It's Friday and I'm all jittery because we have a fun weekend ahead and the house is clean (enough) and the groceries are restocked. This week has been beautiful.
Nothing special has happened, but I feel like I owe my sister-friend a general rundown and update of this week. We've been in touch texting about coloring in the lines and turds hitting the floor and what people think of us, so we've obviously stayed on the surface. Wink, wink.
Here's the thing about this week-I've been sick. I've had drainage and I've hacked and my fever got up to 100.4 and I've acted very pitiful just to make sure no one around me forgets that I'm sick. This is the third time that I've been sick in 2013, which is highly unusual for me. I get sick once every year or every other year. I think it's my kids. I'm blaming them, and I blame them with the utmost love. I heard that this happens-healthy people get sick more often once they have littles running around. It's a fine trade.
Anyways, it's been rough and awesome and beautiful, because I survived and I survived without a TV. When I was sick (or pregnant), then the TV played a major roll in how I got through the day. This week, I kept the kids fed and happy as I rolled around in self pity. We did this combination of read a book and snuggle, then they would get down and play while I closed my eyes. We would repeat a few times, then head outside while I played lazy on the outdoor chairs and they ran around like crazy people. Pure bliss.

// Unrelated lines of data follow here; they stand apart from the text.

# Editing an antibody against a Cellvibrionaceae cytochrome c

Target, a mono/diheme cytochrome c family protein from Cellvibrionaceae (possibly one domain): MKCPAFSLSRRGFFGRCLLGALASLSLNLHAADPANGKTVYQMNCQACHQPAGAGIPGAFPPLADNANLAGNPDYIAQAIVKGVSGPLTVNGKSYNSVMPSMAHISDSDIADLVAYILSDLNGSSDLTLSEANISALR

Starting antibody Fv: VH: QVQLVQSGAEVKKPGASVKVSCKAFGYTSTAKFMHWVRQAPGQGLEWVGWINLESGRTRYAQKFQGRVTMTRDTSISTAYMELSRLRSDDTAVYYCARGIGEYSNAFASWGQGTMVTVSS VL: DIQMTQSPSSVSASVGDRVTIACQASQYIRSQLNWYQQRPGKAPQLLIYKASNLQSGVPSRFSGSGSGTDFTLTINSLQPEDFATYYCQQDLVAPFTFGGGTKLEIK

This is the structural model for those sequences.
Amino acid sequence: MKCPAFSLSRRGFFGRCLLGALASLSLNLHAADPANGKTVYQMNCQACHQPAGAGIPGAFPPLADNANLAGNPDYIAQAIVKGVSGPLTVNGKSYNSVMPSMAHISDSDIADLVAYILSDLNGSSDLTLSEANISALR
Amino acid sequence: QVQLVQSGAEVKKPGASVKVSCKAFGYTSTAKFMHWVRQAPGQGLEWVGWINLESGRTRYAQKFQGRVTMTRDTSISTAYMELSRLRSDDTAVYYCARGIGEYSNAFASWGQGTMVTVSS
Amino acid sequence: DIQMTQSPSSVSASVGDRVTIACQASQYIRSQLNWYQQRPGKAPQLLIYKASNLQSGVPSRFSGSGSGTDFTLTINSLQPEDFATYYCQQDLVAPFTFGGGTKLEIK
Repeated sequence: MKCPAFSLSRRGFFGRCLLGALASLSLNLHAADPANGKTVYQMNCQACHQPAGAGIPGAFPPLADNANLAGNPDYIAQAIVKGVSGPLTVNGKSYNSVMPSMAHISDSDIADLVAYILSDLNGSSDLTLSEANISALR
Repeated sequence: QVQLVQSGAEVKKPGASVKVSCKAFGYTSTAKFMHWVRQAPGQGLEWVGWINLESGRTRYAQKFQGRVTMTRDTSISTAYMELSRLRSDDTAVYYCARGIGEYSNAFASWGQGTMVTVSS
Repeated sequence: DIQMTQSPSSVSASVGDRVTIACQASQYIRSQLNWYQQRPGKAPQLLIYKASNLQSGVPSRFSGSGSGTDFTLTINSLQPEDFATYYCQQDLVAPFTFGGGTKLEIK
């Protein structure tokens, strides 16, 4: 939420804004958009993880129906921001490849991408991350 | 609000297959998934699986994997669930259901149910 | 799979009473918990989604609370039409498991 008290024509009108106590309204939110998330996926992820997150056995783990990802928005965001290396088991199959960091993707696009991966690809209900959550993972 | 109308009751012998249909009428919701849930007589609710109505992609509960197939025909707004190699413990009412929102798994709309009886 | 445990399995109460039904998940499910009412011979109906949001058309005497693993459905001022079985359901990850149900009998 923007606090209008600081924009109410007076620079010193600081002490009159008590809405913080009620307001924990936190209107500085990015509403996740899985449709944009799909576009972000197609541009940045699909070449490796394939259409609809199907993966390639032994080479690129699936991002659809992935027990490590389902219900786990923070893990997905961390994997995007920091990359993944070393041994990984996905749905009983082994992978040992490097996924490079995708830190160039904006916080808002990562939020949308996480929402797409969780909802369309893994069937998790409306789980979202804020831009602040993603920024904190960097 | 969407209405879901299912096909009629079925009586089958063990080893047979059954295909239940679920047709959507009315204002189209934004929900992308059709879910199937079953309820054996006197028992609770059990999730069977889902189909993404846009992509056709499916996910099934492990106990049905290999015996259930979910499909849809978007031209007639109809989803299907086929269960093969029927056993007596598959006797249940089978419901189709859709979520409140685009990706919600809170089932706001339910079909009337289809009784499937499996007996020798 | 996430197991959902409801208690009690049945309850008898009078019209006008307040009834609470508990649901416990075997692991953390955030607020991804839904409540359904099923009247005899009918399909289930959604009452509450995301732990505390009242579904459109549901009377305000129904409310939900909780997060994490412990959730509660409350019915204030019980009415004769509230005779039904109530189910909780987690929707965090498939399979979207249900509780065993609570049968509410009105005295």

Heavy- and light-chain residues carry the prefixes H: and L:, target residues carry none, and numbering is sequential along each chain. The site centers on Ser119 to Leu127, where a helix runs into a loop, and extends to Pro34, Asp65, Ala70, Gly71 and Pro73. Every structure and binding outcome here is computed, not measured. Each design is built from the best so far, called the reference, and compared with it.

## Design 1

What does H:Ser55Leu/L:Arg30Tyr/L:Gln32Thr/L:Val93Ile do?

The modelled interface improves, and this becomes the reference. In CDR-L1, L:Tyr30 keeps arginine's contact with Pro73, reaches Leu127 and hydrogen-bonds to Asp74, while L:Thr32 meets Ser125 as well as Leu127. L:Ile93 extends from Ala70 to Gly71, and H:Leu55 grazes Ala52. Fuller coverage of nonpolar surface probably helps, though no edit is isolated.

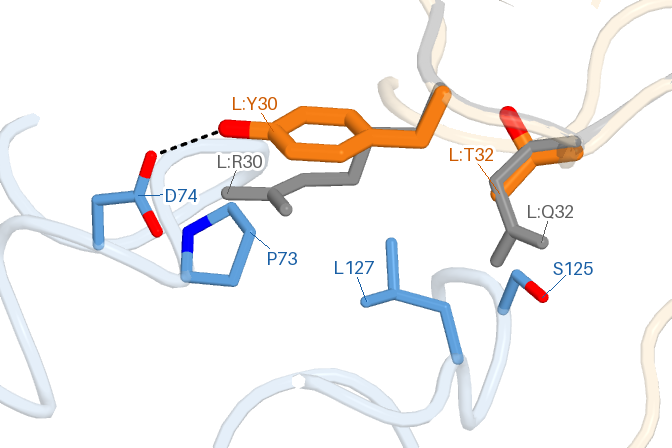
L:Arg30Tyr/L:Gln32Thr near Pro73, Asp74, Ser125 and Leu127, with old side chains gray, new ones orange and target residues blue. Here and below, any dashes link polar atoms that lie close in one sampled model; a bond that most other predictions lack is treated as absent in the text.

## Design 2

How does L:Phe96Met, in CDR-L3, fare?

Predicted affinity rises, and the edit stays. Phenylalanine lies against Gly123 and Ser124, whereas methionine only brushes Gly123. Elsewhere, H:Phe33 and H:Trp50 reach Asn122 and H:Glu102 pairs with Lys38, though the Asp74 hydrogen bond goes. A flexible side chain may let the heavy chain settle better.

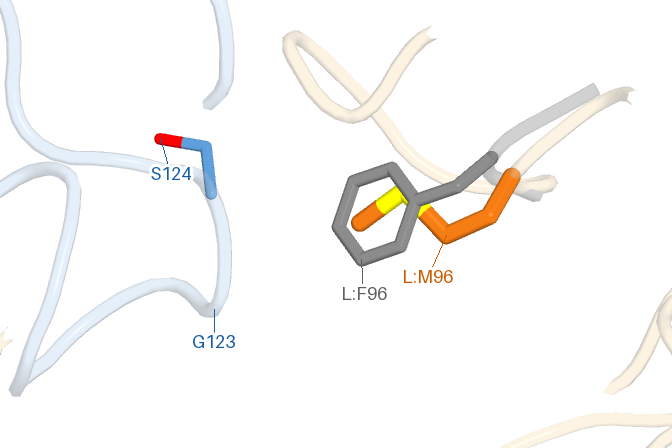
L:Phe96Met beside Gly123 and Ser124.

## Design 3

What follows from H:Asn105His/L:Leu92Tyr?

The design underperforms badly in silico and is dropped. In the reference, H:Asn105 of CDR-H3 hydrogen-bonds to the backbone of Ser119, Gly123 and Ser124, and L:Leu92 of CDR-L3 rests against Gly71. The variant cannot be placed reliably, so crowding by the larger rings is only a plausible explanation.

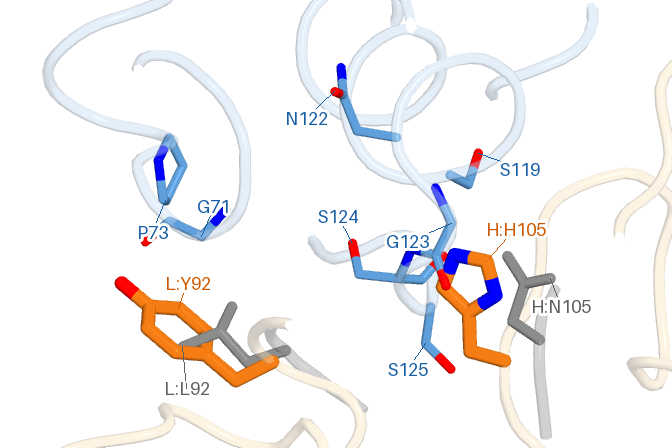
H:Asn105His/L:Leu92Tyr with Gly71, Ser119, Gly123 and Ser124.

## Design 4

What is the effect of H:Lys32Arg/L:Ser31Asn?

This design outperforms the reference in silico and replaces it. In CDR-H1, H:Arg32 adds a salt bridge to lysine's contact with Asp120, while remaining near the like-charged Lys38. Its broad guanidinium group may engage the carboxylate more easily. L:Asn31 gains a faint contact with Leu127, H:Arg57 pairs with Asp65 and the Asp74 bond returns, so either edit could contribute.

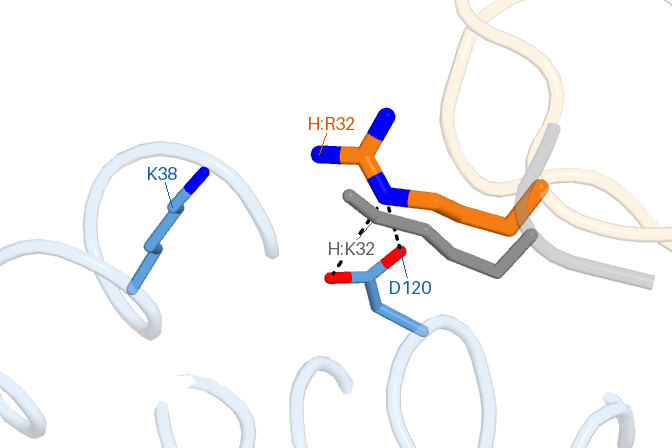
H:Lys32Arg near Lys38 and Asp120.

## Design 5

It really went a lot smoother than I imagined.
Last night, I went to yoga. (I went to a yoga class at the climbing gym, which I hadn't been to in about three years after an unforgettable accident.) I told the yoga instructor that I might have to bail early if I wasn't feeling good. There happened to be only two of us in the class, and it went beautifully. Not only did I stay the whole time, but I felt so much better afterwards. I slept hard last night, then woke up this morning feeling amazing. Burl keeps asking me, "Mama, how you feel good?" which sounds differently than, "Mama, how you feel? Good?" Well, Burl (and Lauren), Mama's running at 90% and that's good news by me.
On this weekend eve, I'm perfectly ok with 90%. That's all I need to carry me through some fun stuff scheduled. I hope your weekend is full and fun and carries you outside often. These are the days!